Furthermore, in order to return the driven roller 112 to the predetermined position, a driving force of a motor, air (compressed air), or the like may be used. For example, as illustrated in FIG. 8, a method may be used in which a cylindrical cam 117 that rotates by the driving force of a motor is used, and only when the driven roller 112 is free, the motor is driven by control of the controller 230 to return the driven roller 112 to the predetermined position.

REFERENCE SIGNS LIST

1 . . . Recording medium, 100 . . . Transport unit, 110 . . . Transport roller, 111 . . . Driving roller, 112 . . . Driven roller, 113 . . . Support member, 114 . . . Arm part, 115 . . . Spring member, 116 . . . Detector, 120 . . . Platen, 130 . . . Recording medium guiding guide, 140 . . . Back surface supporter, 200 . . . Recording device, 210 . . . Recording unit, 211 . . . Carriage, 212 . . . Discharging head, 230 . . . Controller, 300 . . . Recording device, 301 . . . Roll paper, 320 . . . Transport unit, 330 . . . Unwinding unit, 331 . . . Unwinding rail, 340 . . . Winding unit, 341 . . . Winding rail, 351,352 . . . Transport path, 360 . . . Controller

Claims

1. A recording medium transport device, comprising:

a driving roller and a driven roller arranged such that a roller axial direction of the driving roller and a roller axial direction of the driven roller are parallel to each other, a recording medium being transported by driving the driving roller with the recording medium held between the driving roller and the driven roller,

a recording medium unwinding unit configured to store the recording medium in a roll state, and to unwind the recording medium; and

a recording medium winding unit configured to wind the recording medium that has been unwound,

wherein: the driven roller is movably supported from a predetermined position in the roller axial direction, in a case where the driven roller is separated from the driving roller without holding the recording medium between the driven roller and the driving roller, the driven roller moves to the predetermined position in the roller axial direction, in a case where a maximum allowable movement amount is denoted as D, a length of a transport path of the recording medium from the recording medium unwinding unit to the recording medium winding unit is denoted as L1, and a length of a transport path of the recording medium from the recording medium unwinding unit to a position where the recording medium is held between the driving roller and the driven roller is L2, and D≤10 mm×L2/L1 is satisfied.

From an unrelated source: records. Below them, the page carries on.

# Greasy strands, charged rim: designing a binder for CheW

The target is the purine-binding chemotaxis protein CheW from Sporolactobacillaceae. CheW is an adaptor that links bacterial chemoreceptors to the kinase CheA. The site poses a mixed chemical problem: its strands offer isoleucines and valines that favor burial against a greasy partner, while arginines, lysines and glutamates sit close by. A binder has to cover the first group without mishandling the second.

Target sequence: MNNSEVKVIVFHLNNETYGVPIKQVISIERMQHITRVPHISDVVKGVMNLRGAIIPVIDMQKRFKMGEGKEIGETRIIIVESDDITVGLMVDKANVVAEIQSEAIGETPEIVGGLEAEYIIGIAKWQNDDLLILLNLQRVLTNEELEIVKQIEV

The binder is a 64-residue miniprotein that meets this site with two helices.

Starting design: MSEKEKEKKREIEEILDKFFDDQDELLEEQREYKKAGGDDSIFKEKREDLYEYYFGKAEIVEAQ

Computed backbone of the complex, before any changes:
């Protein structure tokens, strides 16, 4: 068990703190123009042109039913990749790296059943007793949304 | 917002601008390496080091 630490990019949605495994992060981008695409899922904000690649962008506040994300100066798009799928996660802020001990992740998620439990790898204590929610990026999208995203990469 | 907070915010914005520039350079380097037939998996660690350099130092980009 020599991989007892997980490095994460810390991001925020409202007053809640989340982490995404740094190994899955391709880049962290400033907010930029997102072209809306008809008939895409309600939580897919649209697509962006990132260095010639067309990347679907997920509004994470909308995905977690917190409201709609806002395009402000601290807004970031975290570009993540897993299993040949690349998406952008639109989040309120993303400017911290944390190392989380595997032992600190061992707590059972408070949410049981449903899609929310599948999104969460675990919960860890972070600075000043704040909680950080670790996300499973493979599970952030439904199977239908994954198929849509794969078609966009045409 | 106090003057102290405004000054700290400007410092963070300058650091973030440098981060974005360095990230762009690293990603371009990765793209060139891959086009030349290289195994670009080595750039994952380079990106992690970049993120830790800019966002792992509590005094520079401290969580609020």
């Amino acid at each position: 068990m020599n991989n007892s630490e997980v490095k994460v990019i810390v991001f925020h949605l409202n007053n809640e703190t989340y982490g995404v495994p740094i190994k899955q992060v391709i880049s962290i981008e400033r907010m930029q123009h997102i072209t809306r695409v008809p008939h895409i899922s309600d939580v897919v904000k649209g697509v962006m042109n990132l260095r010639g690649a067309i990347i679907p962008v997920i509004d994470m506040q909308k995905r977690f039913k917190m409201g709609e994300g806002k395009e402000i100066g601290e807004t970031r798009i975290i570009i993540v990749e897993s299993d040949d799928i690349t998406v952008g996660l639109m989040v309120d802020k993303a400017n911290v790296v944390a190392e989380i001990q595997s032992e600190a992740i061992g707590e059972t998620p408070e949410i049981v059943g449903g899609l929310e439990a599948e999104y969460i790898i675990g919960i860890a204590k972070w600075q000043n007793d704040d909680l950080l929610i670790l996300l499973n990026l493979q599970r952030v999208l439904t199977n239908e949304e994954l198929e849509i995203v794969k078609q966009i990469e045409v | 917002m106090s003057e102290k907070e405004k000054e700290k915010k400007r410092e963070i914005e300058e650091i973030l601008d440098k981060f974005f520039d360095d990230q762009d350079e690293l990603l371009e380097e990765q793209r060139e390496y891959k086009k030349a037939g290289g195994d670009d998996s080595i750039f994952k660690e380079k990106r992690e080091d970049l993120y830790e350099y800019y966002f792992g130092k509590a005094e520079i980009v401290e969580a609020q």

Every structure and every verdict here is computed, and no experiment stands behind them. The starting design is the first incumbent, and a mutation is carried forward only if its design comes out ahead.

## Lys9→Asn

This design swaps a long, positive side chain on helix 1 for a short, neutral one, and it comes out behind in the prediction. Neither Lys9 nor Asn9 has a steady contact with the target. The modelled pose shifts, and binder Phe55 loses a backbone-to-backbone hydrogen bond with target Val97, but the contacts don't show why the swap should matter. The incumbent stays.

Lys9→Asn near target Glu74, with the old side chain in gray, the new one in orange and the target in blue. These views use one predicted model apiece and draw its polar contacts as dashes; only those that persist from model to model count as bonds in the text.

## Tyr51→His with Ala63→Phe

2. The recording medium transport device according to claim 1, wherein

in a case where the driven roller moves from the predetermined position in the roller axial direction, the driven roller is biased in a direction returning to the predetermined position.

3. The recording medium transport device according to claim 1, further comprising

a detector configured to detect that a movement amount of the driven roller from the predetermined position in the roller axial direction reaches the maximum allowable movement amount.

4. A recording device, comprising:

the recording medium transport device according to claim 1; and a recording unit configured to perform recording on the recording medium.